Recognizing Minority Shareholder Oppression
As the economy continues its struggles, minority shareholders in closely-held corporations remain at risk of oppression at the hands of majority shareholders. Just as in good economic times when majority shareholders may desire to maximize their returns at the expense of minority shareholders, the current tough economic climate facing many businesses creates incentive on the part of majority shareholders to protect their own shrinking returns by using their power to take actions detrimental to minority shareholders.
Majority shareholders have a fiduciary obligation to minority shareholders of the utmost good faith and loyalty, and have a duty to protect the interests of the minority. Therefore, a policy of corporate governance which has as its objective the denial of benefits to the minority interest runs afoul of this fairness standard and calls to question the majority's fulfillment of its fiduciary duty to the other shareholders. This is especially true in a closely-held corporation where shares are not publically traded and a fair market is rarely available.
Pennsylvania courts have held that majority shareholders' duty to the minority prevents them from using their power in such a way as to exclude the minority from their proper share of the benefits accruing from the enterprise. The failure of majority shareholders to fulfill their duty to minority shareholders often results in what is known as “oppression.” Oppressive actions refer to conduct that substantially defeats the "reasonable expectations" held by minority shareholders in committing their capital to the particular enterprise. A majority shareholder may not use the corporate process to deny minority shareholders the right to participate in the corporation or to exclude minority shareholders from their proper share of benefits accruing from the enterprise.

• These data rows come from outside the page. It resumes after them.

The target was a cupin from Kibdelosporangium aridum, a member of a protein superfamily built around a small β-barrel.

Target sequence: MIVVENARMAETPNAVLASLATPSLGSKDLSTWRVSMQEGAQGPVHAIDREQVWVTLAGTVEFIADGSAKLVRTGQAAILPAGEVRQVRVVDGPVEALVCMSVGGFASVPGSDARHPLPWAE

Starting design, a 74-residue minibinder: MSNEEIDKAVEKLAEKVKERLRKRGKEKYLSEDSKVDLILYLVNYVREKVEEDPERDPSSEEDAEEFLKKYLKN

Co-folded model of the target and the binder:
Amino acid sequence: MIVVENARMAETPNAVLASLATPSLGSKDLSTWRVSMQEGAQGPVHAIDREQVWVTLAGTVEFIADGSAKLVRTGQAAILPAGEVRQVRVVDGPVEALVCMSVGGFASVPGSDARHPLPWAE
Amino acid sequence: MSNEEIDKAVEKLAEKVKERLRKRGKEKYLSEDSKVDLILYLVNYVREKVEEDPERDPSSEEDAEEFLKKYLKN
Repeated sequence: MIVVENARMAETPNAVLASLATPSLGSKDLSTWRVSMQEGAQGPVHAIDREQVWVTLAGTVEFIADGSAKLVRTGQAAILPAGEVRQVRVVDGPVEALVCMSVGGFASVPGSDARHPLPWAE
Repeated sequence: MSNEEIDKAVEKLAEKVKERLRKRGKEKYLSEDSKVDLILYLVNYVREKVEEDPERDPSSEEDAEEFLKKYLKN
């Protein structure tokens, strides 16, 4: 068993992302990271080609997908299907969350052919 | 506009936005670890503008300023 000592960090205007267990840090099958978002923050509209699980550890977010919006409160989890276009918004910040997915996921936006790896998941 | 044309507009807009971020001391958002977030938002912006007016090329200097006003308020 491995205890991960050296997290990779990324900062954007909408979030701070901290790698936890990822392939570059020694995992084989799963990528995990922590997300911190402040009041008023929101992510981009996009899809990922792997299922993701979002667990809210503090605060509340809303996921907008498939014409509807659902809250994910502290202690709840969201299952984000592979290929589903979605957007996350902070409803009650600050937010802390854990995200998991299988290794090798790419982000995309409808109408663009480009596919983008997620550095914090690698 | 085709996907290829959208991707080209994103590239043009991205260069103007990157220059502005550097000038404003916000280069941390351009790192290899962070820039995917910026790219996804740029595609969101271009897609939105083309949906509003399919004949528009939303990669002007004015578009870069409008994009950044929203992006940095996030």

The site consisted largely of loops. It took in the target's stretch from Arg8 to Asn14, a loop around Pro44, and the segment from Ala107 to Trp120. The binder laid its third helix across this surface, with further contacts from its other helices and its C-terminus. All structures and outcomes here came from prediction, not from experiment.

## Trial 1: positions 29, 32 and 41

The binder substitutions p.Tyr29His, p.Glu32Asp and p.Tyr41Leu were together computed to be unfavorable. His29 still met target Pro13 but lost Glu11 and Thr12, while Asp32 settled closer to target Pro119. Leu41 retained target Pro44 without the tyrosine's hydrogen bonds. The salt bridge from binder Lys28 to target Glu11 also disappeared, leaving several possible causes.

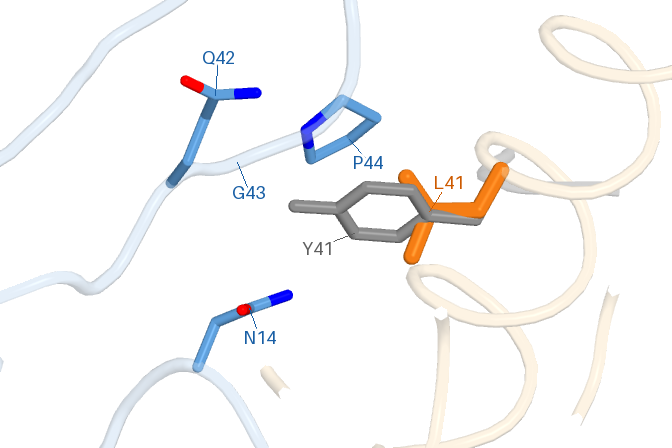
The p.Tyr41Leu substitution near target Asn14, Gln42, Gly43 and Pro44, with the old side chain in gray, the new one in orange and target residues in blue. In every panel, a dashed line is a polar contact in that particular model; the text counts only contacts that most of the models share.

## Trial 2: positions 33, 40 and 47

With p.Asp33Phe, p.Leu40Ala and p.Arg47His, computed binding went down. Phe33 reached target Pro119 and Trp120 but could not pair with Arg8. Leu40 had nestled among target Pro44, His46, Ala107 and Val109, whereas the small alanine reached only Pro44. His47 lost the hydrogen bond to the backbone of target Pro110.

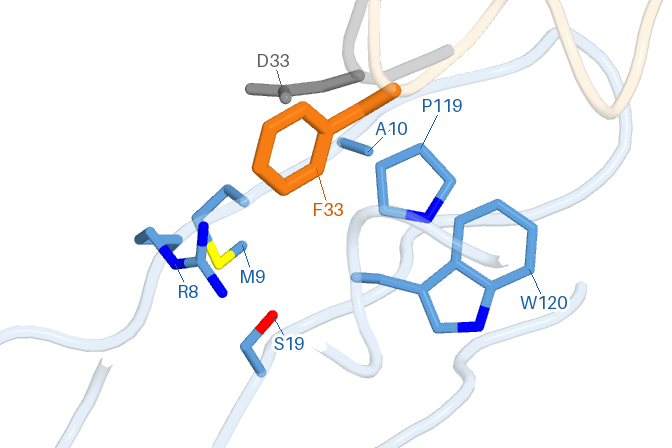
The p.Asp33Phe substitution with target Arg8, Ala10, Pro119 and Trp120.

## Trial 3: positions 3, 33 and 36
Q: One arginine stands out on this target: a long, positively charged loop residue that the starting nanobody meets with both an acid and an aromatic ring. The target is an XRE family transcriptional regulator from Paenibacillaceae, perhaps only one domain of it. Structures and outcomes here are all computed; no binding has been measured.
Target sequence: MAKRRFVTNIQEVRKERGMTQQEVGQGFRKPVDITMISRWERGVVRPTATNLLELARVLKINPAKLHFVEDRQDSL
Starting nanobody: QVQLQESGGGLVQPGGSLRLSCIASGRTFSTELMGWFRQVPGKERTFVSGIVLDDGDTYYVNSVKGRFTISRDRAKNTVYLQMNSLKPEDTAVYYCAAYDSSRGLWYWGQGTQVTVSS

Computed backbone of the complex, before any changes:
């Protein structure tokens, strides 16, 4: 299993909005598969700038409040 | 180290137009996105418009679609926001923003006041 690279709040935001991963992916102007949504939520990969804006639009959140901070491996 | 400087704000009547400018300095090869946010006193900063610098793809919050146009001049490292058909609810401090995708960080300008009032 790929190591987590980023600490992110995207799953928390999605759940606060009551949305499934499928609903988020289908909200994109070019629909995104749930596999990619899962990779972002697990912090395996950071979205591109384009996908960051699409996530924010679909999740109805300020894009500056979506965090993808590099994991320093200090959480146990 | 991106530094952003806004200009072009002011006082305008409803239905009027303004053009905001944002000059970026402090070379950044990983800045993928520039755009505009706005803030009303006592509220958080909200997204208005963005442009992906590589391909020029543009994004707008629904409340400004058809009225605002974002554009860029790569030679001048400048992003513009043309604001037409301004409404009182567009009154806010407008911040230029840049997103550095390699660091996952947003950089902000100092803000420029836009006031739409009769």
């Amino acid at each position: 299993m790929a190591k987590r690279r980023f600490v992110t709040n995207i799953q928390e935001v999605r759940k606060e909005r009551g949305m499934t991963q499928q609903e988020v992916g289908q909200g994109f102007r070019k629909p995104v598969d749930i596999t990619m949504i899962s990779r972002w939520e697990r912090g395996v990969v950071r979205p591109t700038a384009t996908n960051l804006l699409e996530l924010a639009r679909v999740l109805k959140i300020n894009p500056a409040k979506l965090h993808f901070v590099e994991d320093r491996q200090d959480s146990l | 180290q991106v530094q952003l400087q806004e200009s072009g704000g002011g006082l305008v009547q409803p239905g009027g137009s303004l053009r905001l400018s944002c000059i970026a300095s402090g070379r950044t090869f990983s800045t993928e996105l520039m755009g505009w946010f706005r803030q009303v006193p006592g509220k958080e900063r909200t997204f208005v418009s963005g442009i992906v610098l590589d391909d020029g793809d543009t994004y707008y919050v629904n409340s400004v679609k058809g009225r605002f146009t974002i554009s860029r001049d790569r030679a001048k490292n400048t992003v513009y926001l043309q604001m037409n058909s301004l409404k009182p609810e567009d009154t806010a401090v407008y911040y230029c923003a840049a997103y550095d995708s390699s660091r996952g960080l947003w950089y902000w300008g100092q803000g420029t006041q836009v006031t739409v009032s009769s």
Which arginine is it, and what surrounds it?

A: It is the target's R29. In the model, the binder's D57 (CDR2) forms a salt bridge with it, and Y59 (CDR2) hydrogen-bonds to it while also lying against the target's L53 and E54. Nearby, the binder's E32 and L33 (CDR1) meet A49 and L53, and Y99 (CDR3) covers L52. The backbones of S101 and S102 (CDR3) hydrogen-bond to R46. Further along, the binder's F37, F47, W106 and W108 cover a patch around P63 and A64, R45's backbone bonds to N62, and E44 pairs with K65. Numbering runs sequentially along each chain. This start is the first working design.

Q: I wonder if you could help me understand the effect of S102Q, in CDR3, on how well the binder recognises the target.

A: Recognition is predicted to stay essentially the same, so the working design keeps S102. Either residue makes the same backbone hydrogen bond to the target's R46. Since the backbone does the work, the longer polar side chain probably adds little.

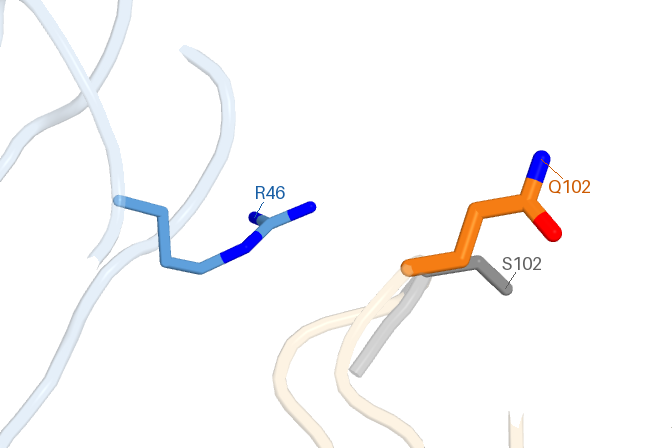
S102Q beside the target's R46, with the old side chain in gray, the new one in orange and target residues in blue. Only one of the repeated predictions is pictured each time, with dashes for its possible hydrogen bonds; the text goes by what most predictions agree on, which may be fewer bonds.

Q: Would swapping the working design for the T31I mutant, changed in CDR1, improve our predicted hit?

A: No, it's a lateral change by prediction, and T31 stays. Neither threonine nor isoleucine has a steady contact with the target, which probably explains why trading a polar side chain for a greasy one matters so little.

A "freeze-out" or "squeeze-out" occurs in a closely held corporation when a minority shareholder is removed from office or his power or compensation is substantially diminished, in an attempt to exclude the shareholder from any meaningful role in the corporation or deny him benefits from the corporation. Such an attempt by a majority shareholder to freeze-out or squeeze-out a minority shareholder constitutes a breach of this fiduciary duty. Tactics employed against a minority shareholder to effect such a freeze-out include, but are not limited to:
- the withholding of dividends,
- terminating the employment or reducing compensation of the minority or their family members,
- paying excessive salaries to majority shareholders,
- withholding information relating to the operation of the corporation,
- appropriation of corporate assets to other interests benefiting the majority,
- refusing to enforce contracts that are beneficial to the corporation because the enforcement of those contracts would be personally detrimental to the majority,
- siphoning off corporate assets by entering into leases or loans with terms favorable to the majority while at the same time detrimental to the minority,
- denying minority shareholders appraisal rights, and
- failure to hold meetings and excluding the minority from a meaningful role in the corporate decision-making.
Recognizing minority shareholder oppression is one thing. Preventing or remedying oppression is another. Prevention is limited due to the inherent qualities of minority shareholder status - - lack of controlling interest and illiquidity of minority shares. The most effective means to prevent minority oppression is careful negotiation of the shareholder agreement at the outset.
Unfortunately, litigation often results. In addition to derivative actions brought on behalf of the corporation, direct claims by minority against majority shareholders include breach of fiduciary duties/oppression, breach of a shareholder or stock purchase agreement, breach of an employment agreement and/or wrongful discharge. Remedies generally are designed to restore to the minority the benefits reasonably expected but not received. Depending upon the circumstances, remedies available to minority shareholders include inspection of corporate books, accountings, forced payment of dividends or other distributions, forced appraisal or buyout of minority shares, recovery of lost salary and other forms of compensation, and relief from a non-compete agreement. In extreme cases, the corporation may be forced to dissolve.